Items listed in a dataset
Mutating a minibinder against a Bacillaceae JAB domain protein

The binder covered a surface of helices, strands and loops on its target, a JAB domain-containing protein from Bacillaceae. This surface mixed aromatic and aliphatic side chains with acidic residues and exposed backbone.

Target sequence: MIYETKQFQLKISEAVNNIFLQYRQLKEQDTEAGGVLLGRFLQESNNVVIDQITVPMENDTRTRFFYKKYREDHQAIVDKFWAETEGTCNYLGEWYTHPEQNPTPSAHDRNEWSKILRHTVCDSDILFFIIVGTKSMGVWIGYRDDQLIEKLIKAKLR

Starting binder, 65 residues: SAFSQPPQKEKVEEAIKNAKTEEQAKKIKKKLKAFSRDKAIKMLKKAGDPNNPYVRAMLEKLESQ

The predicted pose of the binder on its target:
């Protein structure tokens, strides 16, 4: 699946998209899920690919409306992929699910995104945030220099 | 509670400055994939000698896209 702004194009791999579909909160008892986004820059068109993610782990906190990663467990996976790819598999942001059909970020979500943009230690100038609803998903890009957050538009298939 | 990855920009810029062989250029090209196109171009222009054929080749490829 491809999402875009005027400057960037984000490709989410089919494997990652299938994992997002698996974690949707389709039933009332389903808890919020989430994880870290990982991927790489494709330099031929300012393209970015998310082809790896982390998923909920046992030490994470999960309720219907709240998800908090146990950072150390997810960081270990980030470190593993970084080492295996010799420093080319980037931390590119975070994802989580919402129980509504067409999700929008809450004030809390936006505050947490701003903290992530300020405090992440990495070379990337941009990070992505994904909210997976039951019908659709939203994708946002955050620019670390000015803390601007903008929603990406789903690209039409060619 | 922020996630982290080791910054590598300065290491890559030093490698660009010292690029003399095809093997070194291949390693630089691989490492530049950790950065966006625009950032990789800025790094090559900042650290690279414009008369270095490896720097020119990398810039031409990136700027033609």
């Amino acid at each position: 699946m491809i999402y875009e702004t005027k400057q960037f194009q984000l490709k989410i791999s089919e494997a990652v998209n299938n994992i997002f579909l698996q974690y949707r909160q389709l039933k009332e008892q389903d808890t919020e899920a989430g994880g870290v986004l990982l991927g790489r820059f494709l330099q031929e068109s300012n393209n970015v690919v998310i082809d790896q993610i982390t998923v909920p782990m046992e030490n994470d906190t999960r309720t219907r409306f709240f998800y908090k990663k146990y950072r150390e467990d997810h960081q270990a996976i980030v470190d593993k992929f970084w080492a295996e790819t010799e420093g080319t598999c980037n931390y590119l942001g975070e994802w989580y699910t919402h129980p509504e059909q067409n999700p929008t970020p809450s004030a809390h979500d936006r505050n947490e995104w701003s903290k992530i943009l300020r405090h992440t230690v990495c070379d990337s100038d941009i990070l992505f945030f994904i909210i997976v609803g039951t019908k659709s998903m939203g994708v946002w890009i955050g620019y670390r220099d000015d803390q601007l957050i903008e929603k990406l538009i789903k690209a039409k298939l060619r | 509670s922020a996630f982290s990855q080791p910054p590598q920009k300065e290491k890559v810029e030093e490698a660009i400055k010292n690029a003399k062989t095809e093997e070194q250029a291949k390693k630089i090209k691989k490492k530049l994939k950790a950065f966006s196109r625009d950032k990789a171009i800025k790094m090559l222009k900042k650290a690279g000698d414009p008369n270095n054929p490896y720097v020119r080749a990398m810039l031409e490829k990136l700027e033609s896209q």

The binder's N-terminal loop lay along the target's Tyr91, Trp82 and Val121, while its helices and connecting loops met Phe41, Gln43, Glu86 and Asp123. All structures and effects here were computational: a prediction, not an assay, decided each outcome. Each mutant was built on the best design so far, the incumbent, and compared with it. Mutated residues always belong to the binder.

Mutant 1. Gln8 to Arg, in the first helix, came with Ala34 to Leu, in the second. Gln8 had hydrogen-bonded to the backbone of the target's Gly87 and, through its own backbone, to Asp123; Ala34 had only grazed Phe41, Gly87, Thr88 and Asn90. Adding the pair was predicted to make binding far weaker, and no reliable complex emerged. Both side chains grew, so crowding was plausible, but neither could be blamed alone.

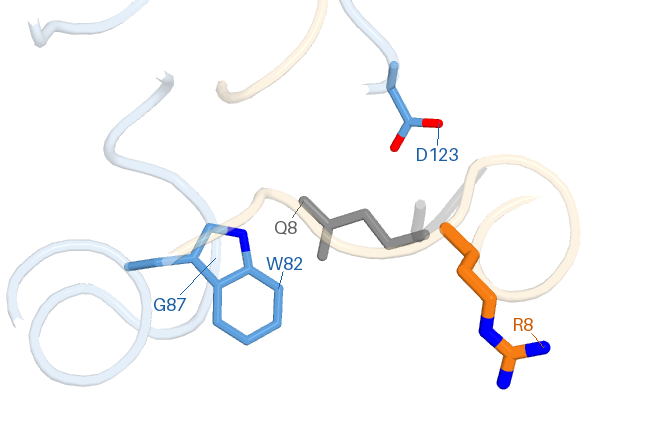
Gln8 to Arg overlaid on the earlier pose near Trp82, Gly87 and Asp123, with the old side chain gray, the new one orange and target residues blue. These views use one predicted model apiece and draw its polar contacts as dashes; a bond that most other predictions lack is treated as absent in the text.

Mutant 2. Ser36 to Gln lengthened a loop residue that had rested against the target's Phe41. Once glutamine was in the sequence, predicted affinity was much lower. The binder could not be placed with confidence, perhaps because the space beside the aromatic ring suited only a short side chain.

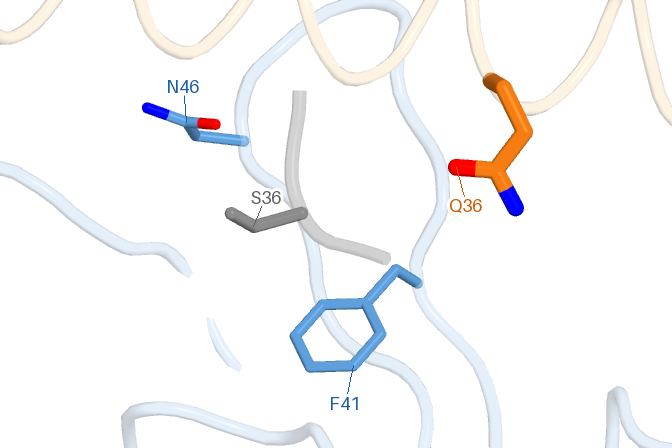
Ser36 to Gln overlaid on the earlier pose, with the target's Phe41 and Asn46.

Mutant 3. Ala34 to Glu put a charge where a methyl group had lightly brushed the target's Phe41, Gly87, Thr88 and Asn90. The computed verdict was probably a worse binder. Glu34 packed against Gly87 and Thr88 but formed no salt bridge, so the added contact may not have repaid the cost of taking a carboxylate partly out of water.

## Instructions for the task
All of the entries above should be retyped exactly, with the pictures left out.

## Reply to the exercise
Mutating a minibinder against a Bacillaceae JAB domain protein

The binder covered a surface of helices, strands and loops on its target, a JAB domain-containing protein from Bacillaceae. This surface mixed aromatic and aliphatic side chains with acidic residues and exposed backbone.

Target sequence: MIYETKQFQLKISEAVNNIFLQYRQLKEQDTEAGGVLLGRFLQESNNVVIDQITVPMENDTRTRFFYKKYREDHQAIVDKFWAETEGTCNYLGEWYTHPEQNPTPSAHDRNEWSKILRHTVCDSDILFFIIVGTKSMGVWIGYRDDQLIEKLIKAKLR

Starting binder, 65 residues: SAFSQPPQKEKVEEAIKNAKTEEQAKKIKKKLKAFSRDKAIKMLKKAGDPNNPYVRAMLEKLESQ

The predicted pose of the binder on its target:
């Protein structure tokens, strides 16, 4: 699946998209899920690919409306992929699910995104945030220099 | 509670400055994939000698896209 702004194009791999579909909160008892986004820059068109993610782990906190990663467990996976790819598999942001059909970020979500943009230690100038609803998903890009957050538009298939 | 990855920009810029062989250029090209196109171009222009054929080749490829 491809999402875009005027400057960037984000490709989410089919494997990652299938994992997002698996974690949707389709039933009332389903808890919020989430994880870290990982991927790489494709330099031929300012393209970015998310082809790896982390998923909920046992030490994470999960309720219907709240998800908090146990950072150390997810960081270990980030470190593993970084080492295996010799420093080319980037931390590119975070994802989580919402129980509504067409999700929008809450004030809390936006505050947490701003903290992530300020405090992440990495070379990337941009990070992505994904909210997976039951019908659709939203994708946002955050620019670390000015803390601007903008929603990406789903690209039409060619 | 922020996630982290080791910054590598300065290491890559030093490698660009010292690029003399095809093997070194291949390693630089691989490492530049950790950065966006625009950032990789800025790094090559900042650290690279414009008369270095490896720097020119990398810039031409990136700027033609």
């Amino acid at each position: 699946m491809i999402y875009e702004t005027k400057q960037f194009q984000l490709k989410i791999s089919e494997a990652v998209n299938n994992i997002f579909l698996q974690y949707r909160q389709l039933k009332e008892q389903d808890t919020e899920a989430g994880g870290v986004l990982l991927g790489r820059f494709l330099q031929e068109s300012n393209n970015v690919v998310i082809d790896q993610i982390t998923v909920p782990m046992e030490n994470d906190t999960r309720t219907r409306f709240f998800y908090k990663k146990y950072r150390e467990d997810h960081q270990a996976i980030v470190d593993k992929f970084w080492a295996e790819t010799e420093g080319t598999c980037n931390y590119l942001g975070e994802w989580y699910t919402h129980p509504e059909q067409n999700p929008t970020p809450s004030a809390h979500d936006r505050n947490e995104w701003s903290k992530i943009l300020r405090h992440t230690v990495c070379d990337s100038d941009i990070l992505f945030f994904i909210i997976v609803g039951t019908k659709s998903m939203g994708v946002w890009i955050g620019y670390r220099d000015d803390q601007l957050i903008e929603k990406l538009i789903k690209a039409k298939l060619r | 509670s922020a996630f982290s990855q080791p910054p590598q920009k300065e290491k890559v810029e030093e490698a660009i400055k010292n690029a003399k062989t095809e093997e070194q250029a291949k390693k630089i090209k691989k490492k530049l994939k950790a950065f966006s196109r625009d950032k990789a171009i800025k790094m090559l222009k900042k650290a690279g000698d414009p008369n270095n054929p490896y720097v020119r080749a990398m810039l031409e490829k990136l700027e033609s896209q």

The binder's N-terminal loop lay along the target's Tyr91, Trp82 and Val121, while its helices and connecting loops met Phe41, Gln43, Glu86 and Asp123. All structures and effects here were computational: a prediction, not an assay, decided each outcome. Each mutant was built on the best design so far, the incumbent, and compared with it. Mutated residues always belong to the binder.

Mutant 1. Gln8 to Arg, in the first helix, came with Ala34 to Leu, in the second. Gln8 had hydrogen-bonded to the backbone of the target's Gly87 and, through its own backbone, to Asp123; Ala34 had only grazed Phe41, Gly87, Thr88 and Asn90. Adding the pair was predicted to make binding far weaker, and no reliable complex emerged. Both side chains grew, so crowding was plausible, but neither could be blamed alone.

Gln8 to Arg overlaid on the earlier pose near Trp82, Gly87 and Asp123, with the old side chain gray, the new one orange and target residues blue. These views use one predicted model apiece and draw its polar contacts as dashes; a bond that most other predictions lack is treated as absent in the text.

Mutant 2. Ser36 to Gln lengthened a loop residue that had rested against the target's Phe41. Once glutamine was in the sequence, predicted affinity was much lower. The binder could not be placed with confidence, perhaps because the space beside the aromatic ring suited only a short side chain.

Ser36 to Gln overlaid on the earlier pose, with the target's Phe41 and Asn46.

Mutant 3. Ala34 to Glu put a charge where a methyl group had lightly brushed the target's Phe41, Gly87, Thr88 and Asn90. The computed verdict was probably a worse binder. Glu34 packed against Gly87 and Thr88 but formed no salt bridge, so the added contact may not have repaid the cost of taking a carboxylate partly out of water.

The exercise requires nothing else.